Value-Added Product Recovery from Banana Plant Waste: A Sustainable Way for Development

Pakistan being an agriculture country is enriched with abundance of biomass residues from agricultural crops such as wheat straw, rice husk, bagasse, banana plant, etc. that may be used for resources recovery. The banana plant is one of the potential cellulosic material like cotton crop, wood, etc., obtained from agricultural land. Development in the area of bio-conversion offers a cheap and safe method of not only disposal of agricultural residues but may also be used for the production of product, like, ethanol. Ethanol production from cellulosic material is a two stage process. Initially, the cellulosic material is converted to reducing sugar by acid hydrolysis or enzymatic hydrolysis and afterward, production of ethanol by fermentation process. The current work focuses on the optimization of acid hydrolysis and fermentation using Sacchromyces cerevisiae yeast. In the current study, process conditions for acid hydrolysis, i.e., particle size, reaction time, shaking speed, temperature and concentration of acid were studied in addition to fermentation process optimization. In acid hydrolysis, samples of various particle sizes, i.e., 26, 28, 30, 40, 50, and 100 μm, were used. It was found that reduction in particle size enhances the conversion of reducing sugars from banana plant. The optimized conditions for hydrolysis were found to be shaking time 2 h, temperature 80°C, shaking intensity 90 rpm, and solid–liquid ratio 50 g in 300 ml of H2SO4. With 100-μm particle size, optimum yield of Brix (reducing sugar) was obtained (21–24% per 300 ml). pH was adjusted in the range of 4.5–5.2. For the production of ethanol, aerobic fermentation was carried out using S. cerevisiae yeast species. The fermentation reaction was carried out in a 300-ml conical flask. Optimum yield was obtained at 31°C, residence time 8 h, and when shaken at 80 rpm.

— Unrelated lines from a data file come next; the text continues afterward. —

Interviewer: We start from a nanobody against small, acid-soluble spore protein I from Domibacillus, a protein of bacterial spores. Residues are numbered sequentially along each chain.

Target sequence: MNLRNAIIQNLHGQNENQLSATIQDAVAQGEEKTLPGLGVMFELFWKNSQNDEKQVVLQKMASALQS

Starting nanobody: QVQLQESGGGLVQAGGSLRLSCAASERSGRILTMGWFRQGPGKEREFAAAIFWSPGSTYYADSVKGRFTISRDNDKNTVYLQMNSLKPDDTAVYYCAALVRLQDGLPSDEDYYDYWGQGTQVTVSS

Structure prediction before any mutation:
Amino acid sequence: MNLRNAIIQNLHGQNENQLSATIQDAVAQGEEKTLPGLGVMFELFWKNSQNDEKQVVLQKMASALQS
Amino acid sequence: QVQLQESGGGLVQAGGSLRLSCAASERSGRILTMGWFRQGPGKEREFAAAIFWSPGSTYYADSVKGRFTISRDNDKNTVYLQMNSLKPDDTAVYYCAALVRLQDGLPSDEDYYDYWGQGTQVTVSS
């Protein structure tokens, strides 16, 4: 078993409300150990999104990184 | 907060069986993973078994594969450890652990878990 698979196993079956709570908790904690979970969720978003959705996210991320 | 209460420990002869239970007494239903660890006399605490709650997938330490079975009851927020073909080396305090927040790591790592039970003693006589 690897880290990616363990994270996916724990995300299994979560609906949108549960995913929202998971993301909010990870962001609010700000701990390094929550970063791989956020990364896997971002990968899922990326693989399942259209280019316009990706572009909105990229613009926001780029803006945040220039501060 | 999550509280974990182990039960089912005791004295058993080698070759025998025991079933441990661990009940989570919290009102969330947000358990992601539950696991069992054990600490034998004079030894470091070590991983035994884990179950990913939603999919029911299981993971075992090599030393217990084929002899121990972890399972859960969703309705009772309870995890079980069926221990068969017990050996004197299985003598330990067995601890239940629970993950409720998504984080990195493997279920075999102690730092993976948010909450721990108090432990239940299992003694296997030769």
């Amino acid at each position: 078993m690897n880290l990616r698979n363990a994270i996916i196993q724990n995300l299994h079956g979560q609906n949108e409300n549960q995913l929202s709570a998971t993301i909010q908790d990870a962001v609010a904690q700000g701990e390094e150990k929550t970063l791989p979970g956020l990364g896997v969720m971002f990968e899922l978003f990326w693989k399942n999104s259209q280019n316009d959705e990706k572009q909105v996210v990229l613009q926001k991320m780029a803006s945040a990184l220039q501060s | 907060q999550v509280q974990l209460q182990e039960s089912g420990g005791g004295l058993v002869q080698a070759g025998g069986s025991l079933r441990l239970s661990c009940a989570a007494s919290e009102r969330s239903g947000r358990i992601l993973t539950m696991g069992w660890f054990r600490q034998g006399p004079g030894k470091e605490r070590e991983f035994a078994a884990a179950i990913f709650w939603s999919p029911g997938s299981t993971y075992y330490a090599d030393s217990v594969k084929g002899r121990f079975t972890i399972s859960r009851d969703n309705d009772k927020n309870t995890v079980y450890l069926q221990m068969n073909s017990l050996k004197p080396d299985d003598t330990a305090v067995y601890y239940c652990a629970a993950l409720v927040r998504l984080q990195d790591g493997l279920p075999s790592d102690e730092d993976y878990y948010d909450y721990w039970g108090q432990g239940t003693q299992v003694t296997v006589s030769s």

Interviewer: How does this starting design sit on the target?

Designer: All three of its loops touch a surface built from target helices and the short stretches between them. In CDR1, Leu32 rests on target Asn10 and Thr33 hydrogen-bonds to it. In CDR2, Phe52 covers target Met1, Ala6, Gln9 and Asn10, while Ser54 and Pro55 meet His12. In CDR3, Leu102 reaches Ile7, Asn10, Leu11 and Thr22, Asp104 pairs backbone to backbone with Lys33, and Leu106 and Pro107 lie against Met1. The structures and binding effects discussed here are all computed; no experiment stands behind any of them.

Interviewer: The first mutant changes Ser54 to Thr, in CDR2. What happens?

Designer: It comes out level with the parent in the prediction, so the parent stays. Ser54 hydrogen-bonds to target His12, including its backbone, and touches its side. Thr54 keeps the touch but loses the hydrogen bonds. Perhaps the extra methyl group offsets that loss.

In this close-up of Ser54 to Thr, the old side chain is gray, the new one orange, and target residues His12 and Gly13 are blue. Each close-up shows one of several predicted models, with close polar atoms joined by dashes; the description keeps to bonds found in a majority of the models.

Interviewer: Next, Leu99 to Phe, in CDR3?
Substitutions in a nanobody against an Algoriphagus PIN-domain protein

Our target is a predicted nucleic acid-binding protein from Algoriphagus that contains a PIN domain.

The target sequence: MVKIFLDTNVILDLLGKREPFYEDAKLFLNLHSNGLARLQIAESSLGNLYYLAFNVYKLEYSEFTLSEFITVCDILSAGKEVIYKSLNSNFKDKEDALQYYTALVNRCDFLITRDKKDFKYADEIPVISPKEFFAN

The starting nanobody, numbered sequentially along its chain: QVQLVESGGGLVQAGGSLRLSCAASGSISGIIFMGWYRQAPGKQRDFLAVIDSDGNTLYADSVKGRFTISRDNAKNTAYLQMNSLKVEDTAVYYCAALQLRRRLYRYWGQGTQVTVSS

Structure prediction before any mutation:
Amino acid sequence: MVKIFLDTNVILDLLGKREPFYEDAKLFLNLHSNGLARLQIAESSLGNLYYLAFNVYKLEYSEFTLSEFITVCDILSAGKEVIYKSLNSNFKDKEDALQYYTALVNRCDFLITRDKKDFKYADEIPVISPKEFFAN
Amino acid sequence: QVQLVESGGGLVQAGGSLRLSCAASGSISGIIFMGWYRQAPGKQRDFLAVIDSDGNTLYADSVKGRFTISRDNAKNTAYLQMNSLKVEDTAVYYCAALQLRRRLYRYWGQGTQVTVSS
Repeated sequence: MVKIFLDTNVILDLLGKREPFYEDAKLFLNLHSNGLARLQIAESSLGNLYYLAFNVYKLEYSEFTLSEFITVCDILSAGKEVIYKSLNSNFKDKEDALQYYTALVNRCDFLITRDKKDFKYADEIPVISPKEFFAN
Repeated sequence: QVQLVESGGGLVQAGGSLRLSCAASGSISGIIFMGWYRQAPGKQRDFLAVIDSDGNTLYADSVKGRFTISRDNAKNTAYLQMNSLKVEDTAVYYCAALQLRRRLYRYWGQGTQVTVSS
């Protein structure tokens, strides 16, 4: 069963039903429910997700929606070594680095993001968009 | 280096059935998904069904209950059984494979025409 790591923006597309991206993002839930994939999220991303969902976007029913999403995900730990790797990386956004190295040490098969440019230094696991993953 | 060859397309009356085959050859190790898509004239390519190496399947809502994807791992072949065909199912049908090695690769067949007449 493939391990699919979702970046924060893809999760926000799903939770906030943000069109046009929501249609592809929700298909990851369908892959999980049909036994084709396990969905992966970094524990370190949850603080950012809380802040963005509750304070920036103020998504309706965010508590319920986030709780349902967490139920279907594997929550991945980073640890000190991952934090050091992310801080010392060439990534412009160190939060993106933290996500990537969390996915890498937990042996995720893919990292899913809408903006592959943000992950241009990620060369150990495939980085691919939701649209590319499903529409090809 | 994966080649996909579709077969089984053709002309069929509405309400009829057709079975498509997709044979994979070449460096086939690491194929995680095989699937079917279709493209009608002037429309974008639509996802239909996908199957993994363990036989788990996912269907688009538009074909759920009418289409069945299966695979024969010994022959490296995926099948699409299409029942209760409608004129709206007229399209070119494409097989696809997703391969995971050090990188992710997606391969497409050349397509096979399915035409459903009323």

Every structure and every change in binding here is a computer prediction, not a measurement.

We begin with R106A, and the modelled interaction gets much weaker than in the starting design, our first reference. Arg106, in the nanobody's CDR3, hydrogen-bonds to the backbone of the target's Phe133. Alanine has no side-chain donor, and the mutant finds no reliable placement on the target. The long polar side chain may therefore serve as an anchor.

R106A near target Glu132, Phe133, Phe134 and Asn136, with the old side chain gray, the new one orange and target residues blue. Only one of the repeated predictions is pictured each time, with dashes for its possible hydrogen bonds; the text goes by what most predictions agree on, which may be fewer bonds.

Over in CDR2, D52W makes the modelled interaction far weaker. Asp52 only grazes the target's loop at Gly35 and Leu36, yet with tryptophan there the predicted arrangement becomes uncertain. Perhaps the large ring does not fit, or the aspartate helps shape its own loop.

Ethanol Production from Molasses Using an Indigenous Strain of Thermotolerant Kluyveromyces marxianus Under Controlled Conditions

Ethanol produced by a fermenting renewable crop such as sugarcane molasses is a very cheap source of alternative fuel. All the developed and some developing countries have taken up bioethanol as an alternative energy source. This situation arises because of the depletion of the fossil fuel reserves, rising costs, and environmental impacts. This study shows that a newly indigenous strain isolated as a mutant strain of thermotolerant Kluyveromyces marxianus M15 produced a maximum production of ethanol in 48 h. The kinetic parameters have been studied for cell growth, substrate consumption, and ethanol production for wild and mutant strains of K. marxianus M15. It has been observed that the wild strain was growing up to 55°C, while the mutant strain was growing up to 65°C. In this study, the mutant strain M15 was proved to be stronger than its parental culture due to its microbial activity. K. marxianus were grown in a 23-l fermentor (working volume 15 l) on different substrates, including glucose, sucrose, and molasses at concentrations of 10, 12, 15, and 17%. Total sugars were tested for their ability. M15 produced maximum ethanol of 72.5–75.2 g l−1 with concentration of 15%, and β-fructofuranosidase (F-Fase) at 72 and 48 h, respectively.